Garvey replied that his “thinking is that with this war, it’s another generation before we can get to a serious discussion about the possibilities.”
Afterward, Garvey spoke separately to a gaggle of reporters, where he said he was “enlightened” to speak to those in the East Bay Jewish community “who are personally and spiritually involved with the war.” Asked by a reporter what his message would be to California Muslims who feel targeted in today’s climate, Garvey said: “I look forward to sitting down with them as I did today … I don’t think you can truly understand the depth with what’s going on now if you don’t talk to both sides.” Another reporter asked him how those conversations with Muslims and Palestinians would go having declared his support for Israel; Garvey replied: “God gave us free will and choice, and as I respect their free will and choice, I would hope they would respect mine, and I am always open to discussions that may enlighten me.”

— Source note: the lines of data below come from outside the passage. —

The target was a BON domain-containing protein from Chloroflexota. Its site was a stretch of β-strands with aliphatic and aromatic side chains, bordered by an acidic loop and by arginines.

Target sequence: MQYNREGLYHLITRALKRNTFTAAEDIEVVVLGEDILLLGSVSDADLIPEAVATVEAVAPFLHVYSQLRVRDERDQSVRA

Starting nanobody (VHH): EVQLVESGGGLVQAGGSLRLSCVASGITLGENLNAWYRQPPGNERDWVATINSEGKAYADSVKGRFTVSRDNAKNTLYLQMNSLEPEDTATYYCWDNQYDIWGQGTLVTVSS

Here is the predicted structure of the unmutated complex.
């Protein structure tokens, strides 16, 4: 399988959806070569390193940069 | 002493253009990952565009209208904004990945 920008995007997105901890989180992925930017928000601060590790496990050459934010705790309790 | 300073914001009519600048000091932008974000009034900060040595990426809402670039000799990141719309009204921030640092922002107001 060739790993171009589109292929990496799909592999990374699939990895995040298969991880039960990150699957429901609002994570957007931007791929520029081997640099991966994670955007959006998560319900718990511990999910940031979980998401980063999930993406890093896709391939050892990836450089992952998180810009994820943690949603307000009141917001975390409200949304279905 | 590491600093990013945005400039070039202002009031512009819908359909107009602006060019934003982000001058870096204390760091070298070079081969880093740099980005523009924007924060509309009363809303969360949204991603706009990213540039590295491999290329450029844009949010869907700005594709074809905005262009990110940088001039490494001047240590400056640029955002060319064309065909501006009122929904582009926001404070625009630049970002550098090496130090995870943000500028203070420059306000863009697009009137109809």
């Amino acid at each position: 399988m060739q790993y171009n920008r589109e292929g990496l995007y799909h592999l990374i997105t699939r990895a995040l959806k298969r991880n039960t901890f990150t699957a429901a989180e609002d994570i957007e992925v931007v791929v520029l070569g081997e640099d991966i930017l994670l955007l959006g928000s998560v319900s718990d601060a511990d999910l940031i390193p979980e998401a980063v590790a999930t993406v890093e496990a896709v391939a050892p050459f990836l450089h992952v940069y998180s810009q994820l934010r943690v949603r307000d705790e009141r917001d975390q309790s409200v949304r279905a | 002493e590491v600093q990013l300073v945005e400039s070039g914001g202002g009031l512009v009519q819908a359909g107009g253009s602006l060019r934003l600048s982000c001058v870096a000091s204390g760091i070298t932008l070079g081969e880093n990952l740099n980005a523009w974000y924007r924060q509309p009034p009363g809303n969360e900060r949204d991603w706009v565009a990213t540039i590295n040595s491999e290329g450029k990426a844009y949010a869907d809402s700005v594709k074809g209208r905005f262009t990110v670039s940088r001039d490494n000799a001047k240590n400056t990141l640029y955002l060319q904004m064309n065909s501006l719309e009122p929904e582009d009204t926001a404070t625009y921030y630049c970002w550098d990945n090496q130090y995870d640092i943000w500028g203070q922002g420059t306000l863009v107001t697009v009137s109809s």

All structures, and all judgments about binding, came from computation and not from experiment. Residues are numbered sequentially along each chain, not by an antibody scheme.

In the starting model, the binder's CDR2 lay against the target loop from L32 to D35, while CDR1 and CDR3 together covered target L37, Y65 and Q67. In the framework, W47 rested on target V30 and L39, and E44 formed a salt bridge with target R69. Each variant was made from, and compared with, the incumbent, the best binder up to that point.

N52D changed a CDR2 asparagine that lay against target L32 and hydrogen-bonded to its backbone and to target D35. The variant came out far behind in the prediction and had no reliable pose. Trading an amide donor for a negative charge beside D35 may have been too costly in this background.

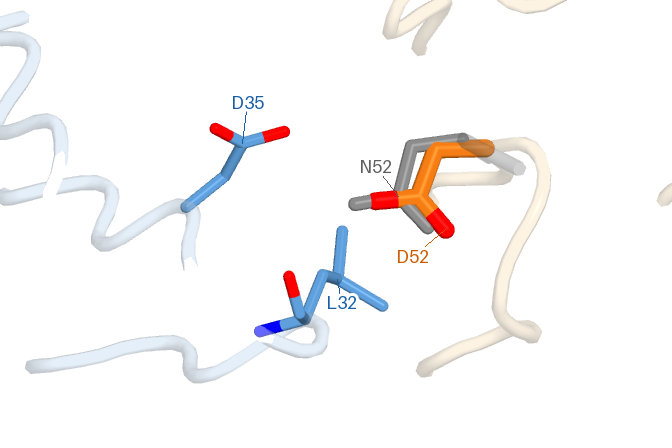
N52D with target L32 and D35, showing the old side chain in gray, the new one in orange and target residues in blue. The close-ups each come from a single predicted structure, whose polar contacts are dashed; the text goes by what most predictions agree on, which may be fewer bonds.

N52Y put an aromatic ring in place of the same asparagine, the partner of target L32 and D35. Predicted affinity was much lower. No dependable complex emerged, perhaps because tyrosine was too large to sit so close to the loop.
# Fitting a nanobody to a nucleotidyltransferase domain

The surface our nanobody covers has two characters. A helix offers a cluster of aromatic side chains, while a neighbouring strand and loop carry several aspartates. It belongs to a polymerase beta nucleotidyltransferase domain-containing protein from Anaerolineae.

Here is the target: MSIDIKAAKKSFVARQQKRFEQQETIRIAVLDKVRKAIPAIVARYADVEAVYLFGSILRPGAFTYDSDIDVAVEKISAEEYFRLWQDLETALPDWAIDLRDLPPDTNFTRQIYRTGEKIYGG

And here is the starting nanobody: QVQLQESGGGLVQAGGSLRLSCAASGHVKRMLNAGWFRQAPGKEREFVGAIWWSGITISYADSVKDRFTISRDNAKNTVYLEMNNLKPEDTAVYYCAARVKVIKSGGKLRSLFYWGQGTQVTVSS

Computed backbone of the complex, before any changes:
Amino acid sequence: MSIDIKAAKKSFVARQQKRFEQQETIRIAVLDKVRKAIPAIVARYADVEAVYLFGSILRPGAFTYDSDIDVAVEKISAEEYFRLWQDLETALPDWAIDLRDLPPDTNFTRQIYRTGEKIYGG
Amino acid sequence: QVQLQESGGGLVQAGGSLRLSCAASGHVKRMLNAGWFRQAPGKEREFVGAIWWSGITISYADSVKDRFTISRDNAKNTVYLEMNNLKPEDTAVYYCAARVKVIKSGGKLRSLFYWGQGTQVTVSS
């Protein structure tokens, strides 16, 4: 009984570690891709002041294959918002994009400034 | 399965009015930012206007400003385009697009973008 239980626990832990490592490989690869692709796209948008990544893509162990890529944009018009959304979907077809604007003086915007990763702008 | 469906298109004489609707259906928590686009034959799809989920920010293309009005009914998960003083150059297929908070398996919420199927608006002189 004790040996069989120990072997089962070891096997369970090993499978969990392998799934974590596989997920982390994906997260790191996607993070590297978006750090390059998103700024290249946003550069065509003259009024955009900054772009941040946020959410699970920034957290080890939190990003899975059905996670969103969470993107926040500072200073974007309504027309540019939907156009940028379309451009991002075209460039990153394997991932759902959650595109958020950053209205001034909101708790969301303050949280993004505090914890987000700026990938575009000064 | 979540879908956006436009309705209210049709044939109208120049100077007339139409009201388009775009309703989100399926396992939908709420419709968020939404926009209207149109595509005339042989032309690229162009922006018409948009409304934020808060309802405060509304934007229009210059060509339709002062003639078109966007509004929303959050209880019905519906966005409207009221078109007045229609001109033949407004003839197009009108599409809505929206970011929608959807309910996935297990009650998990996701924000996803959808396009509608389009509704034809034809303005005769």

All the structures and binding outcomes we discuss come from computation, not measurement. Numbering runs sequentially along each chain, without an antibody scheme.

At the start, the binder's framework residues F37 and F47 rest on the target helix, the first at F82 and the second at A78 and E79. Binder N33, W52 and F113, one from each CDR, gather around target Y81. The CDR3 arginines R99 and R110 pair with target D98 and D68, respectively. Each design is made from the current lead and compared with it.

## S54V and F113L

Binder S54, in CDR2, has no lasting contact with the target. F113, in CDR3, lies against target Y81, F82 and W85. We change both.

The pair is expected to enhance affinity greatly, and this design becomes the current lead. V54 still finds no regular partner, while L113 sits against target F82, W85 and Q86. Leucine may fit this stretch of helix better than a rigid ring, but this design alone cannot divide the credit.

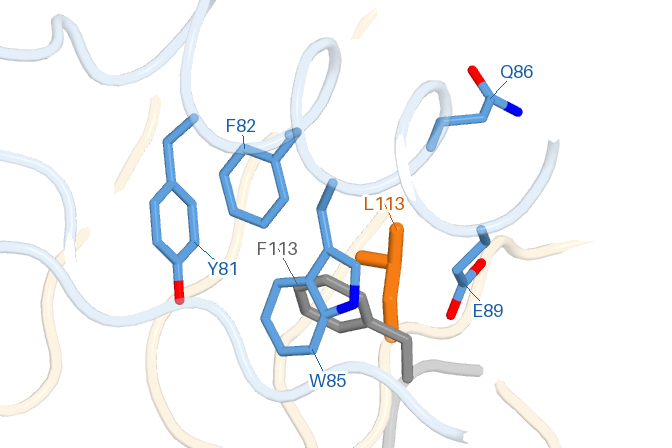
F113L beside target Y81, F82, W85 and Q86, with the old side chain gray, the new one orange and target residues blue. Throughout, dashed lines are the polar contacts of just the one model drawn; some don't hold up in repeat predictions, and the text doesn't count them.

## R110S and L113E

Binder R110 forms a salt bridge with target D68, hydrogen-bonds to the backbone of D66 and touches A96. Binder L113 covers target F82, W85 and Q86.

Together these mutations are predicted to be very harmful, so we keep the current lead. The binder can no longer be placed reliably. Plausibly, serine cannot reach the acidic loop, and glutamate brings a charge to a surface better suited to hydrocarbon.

Asked what his message to Jewish Americans would be, Garvey responded, “I believe in a commitment to humanity. I believe that terrorists attacked Israel while it slept. It was inhumane. They’ve been one of our great allies and I believe that America should always stand next to its allies and that’s why I support our policy and support Israel. But to be able to hear from the voices I think is invaluable. The currency we had today listening to them today couldn’t be paid for. It’s indelible as to what these people are thinking and feeling.”

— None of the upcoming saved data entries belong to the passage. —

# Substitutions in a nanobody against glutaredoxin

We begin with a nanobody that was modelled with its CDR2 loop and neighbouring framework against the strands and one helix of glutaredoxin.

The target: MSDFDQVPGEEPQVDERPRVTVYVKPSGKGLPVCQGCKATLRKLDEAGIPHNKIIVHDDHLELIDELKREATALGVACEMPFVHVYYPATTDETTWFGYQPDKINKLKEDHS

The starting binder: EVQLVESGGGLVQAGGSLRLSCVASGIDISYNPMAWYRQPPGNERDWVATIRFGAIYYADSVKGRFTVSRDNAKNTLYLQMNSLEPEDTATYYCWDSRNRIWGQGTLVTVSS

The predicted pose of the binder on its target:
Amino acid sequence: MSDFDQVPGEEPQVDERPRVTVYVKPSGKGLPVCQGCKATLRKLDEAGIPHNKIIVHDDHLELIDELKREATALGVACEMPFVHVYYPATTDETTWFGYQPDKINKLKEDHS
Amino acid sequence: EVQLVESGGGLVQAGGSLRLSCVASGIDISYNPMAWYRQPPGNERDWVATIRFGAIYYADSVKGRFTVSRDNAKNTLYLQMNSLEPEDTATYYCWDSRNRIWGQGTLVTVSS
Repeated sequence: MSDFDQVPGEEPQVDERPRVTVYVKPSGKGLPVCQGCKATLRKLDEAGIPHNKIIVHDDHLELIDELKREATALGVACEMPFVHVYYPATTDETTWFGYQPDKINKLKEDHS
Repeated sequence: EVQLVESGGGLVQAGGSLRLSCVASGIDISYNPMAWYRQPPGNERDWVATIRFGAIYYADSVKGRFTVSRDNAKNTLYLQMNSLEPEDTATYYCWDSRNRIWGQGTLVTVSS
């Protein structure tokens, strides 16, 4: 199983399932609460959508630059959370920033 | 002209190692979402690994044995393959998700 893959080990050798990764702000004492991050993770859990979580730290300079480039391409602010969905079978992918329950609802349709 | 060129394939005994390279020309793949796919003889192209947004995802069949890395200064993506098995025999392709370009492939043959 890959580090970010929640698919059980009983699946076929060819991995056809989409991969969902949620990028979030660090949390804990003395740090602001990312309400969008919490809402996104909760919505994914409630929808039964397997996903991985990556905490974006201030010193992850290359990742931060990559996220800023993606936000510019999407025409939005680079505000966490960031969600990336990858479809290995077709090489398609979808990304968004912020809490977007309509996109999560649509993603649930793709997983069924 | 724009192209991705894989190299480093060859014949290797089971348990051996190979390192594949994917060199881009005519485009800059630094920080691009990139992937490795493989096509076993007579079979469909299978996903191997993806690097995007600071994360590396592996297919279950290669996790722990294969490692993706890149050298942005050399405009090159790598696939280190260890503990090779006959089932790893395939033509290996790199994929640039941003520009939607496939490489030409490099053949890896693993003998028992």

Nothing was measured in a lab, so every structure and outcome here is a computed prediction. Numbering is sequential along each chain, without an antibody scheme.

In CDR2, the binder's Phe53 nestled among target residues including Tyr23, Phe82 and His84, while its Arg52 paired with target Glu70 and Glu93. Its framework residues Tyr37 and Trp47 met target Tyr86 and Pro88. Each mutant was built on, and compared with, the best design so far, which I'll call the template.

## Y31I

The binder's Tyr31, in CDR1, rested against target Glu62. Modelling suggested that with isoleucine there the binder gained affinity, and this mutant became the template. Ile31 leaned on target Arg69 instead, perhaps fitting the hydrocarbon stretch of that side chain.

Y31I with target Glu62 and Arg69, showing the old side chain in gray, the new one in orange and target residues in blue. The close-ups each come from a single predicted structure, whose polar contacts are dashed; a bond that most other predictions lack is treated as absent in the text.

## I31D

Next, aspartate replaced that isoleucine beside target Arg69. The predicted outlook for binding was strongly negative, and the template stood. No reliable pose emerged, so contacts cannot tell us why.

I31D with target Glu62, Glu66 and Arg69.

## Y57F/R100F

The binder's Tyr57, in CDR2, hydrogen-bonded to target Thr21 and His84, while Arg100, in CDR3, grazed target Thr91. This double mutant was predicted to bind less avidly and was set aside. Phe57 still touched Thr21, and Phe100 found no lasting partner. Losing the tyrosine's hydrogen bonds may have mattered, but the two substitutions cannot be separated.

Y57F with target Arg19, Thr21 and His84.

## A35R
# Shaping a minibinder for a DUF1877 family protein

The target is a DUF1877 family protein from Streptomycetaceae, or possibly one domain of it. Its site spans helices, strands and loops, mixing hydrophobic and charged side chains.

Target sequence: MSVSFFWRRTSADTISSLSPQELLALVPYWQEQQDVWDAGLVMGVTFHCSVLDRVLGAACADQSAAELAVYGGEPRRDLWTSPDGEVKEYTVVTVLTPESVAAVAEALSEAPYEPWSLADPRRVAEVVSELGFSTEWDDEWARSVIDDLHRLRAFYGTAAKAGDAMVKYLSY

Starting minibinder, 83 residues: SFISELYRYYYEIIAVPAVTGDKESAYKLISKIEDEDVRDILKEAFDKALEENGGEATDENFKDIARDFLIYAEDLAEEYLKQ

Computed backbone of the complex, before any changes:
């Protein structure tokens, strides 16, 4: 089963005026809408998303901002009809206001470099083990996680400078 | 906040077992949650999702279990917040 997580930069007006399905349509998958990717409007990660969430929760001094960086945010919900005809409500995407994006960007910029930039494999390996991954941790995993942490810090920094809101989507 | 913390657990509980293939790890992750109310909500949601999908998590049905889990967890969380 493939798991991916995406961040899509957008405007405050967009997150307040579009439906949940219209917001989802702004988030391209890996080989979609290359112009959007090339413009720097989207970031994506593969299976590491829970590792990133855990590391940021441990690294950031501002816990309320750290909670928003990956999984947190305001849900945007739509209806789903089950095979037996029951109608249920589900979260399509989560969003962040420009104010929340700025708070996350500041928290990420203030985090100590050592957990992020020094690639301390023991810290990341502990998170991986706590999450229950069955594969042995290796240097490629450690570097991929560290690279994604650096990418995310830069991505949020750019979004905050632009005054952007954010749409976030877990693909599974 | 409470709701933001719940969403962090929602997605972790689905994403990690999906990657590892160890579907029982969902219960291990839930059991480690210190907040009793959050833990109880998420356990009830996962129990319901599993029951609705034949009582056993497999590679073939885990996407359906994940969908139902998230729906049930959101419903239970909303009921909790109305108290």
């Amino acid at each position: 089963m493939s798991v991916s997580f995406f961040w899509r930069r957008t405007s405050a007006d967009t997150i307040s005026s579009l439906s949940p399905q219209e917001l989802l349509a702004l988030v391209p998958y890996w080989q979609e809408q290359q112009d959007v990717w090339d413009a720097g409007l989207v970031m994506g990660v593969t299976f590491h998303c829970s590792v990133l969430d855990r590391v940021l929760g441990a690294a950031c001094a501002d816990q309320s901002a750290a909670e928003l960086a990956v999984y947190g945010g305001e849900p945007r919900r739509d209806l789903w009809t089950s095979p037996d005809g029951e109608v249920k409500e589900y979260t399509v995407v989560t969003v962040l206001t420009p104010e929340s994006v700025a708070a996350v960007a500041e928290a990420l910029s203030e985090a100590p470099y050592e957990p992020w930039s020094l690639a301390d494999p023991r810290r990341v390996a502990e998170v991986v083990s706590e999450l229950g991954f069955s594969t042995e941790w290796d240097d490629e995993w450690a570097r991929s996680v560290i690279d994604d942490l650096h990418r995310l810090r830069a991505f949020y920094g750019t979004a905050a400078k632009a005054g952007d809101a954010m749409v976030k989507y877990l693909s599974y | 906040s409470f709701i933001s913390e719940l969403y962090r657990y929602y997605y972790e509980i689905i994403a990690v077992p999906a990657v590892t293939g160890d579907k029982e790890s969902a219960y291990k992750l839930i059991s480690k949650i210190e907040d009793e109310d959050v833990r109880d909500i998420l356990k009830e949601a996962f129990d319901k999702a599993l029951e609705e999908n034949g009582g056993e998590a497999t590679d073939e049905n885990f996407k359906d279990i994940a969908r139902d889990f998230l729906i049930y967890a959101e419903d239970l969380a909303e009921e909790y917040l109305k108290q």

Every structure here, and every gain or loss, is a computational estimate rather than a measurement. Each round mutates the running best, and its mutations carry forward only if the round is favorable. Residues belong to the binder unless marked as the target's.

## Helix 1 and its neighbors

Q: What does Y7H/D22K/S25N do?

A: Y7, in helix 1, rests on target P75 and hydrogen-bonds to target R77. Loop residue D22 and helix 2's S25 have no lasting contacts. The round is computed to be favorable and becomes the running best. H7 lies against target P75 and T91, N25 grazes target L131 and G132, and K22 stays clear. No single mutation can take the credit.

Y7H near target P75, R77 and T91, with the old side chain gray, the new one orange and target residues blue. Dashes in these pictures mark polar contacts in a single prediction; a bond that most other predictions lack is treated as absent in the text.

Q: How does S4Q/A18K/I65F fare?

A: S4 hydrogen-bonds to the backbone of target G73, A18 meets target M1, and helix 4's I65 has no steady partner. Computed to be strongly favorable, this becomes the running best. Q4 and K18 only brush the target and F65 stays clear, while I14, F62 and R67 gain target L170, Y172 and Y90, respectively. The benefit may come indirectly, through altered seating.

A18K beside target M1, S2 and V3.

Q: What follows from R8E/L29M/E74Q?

At one point the Journal asked Garvey what should be done to address rising antisemitism in the country, particularly as it pertains to college campuses. “I think it should really get back to, what’s the purpose?” replied Garvey. “The purpose of a campus is to bring students from all over the country and the world together and to teach them, not only teach them subjects but about life. And it’s so important to have a common denominator of having mutual respect between not only the students but the administrators.”

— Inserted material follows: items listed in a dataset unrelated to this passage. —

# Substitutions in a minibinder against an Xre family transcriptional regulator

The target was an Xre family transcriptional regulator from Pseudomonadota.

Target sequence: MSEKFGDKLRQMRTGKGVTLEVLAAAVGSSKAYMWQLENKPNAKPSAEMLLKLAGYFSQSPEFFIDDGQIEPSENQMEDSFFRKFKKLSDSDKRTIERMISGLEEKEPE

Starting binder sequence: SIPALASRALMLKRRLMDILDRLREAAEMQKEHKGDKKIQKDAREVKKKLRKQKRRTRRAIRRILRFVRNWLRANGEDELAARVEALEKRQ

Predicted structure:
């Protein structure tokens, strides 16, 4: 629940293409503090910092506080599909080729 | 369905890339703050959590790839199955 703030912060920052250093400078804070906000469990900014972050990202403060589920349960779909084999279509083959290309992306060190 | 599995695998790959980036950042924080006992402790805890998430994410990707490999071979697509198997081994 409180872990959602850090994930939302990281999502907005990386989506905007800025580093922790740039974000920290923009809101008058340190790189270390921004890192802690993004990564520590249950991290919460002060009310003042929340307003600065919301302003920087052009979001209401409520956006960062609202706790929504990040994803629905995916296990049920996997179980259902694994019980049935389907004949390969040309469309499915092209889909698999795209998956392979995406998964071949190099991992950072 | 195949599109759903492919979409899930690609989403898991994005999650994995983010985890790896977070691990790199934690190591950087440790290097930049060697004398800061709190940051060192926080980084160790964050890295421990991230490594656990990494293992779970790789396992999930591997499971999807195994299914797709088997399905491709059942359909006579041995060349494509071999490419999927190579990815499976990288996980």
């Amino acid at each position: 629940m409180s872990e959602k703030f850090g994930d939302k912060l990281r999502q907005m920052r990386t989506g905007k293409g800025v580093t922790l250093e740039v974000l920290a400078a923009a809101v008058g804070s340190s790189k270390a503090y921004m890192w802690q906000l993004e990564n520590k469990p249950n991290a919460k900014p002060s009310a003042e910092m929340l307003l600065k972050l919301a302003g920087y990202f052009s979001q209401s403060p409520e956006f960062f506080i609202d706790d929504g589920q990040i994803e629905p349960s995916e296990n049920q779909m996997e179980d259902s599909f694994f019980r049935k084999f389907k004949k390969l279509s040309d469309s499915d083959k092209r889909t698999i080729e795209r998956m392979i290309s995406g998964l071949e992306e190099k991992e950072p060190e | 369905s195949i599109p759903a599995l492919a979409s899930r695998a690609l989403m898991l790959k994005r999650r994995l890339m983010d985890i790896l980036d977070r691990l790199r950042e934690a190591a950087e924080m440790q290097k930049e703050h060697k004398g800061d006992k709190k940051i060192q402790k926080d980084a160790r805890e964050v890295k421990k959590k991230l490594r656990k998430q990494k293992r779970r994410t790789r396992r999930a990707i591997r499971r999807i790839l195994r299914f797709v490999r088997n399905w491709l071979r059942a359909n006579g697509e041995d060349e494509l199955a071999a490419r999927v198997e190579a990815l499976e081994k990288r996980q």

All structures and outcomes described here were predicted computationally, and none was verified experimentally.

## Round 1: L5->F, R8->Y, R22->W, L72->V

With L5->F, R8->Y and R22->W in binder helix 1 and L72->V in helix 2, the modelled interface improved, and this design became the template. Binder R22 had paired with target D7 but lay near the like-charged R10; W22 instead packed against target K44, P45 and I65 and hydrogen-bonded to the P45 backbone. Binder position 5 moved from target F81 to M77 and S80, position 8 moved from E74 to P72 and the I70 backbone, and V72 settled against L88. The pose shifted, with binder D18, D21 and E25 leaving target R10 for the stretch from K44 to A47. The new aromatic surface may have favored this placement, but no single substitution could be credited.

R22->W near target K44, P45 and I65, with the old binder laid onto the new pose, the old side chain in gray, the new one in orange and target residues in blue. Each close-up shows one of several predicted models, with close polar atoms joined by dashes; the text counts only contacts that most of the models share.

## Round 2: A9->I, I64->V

He added that “every great leader is a collaborator and brings people together” so “it’s important for people to start talking, especially now with what’s transpired over the last few months, to take a step back and start to respect the voice of others. And I think when we start to do that, we’ll make progress.”
Asked by the Journal if federal funding should be used as leverage for college campuses to take a stronger stance against antisemitism, Garvey said, “I don’t think we should be federally involved in character morality. I think it starts from within, with the belief that we’re all in this together.” Regarding reports that MIT didn’t suspend students involved in an unauthorized pro-Palestinian protest on campus because it might cause issues with their student visas, Garvey told the Journal that “that’s a reaction and I think it starts with policy to begin with at the university… I think it’s like rules and laws, and once it’s established then you know the rules. And if you choose to live by them, they have to be enforced and you have to live with them.”
Reporters also asked him about myriad issues including water, homelessness, the border and continuing aid to Ukraine (which Garvey supports). Garvey also proclaimed that the issue of crime is at “the forefront of my campaign… if you and I are not safe as a country, then everything else does not matter.” He was also asked if he would welcome an endorsement from Donald Trump, to which Garvey said, “he’s not on the ballot” and that he’s more concerned about getting a “conservative moderate” like himself elected to the Senate and doesn’t “have time to worry about anything else.”
In response to a question from a reporter about how California hasn’t had a Republican senator since 1988, Garvey replied: “I guess we’re due.”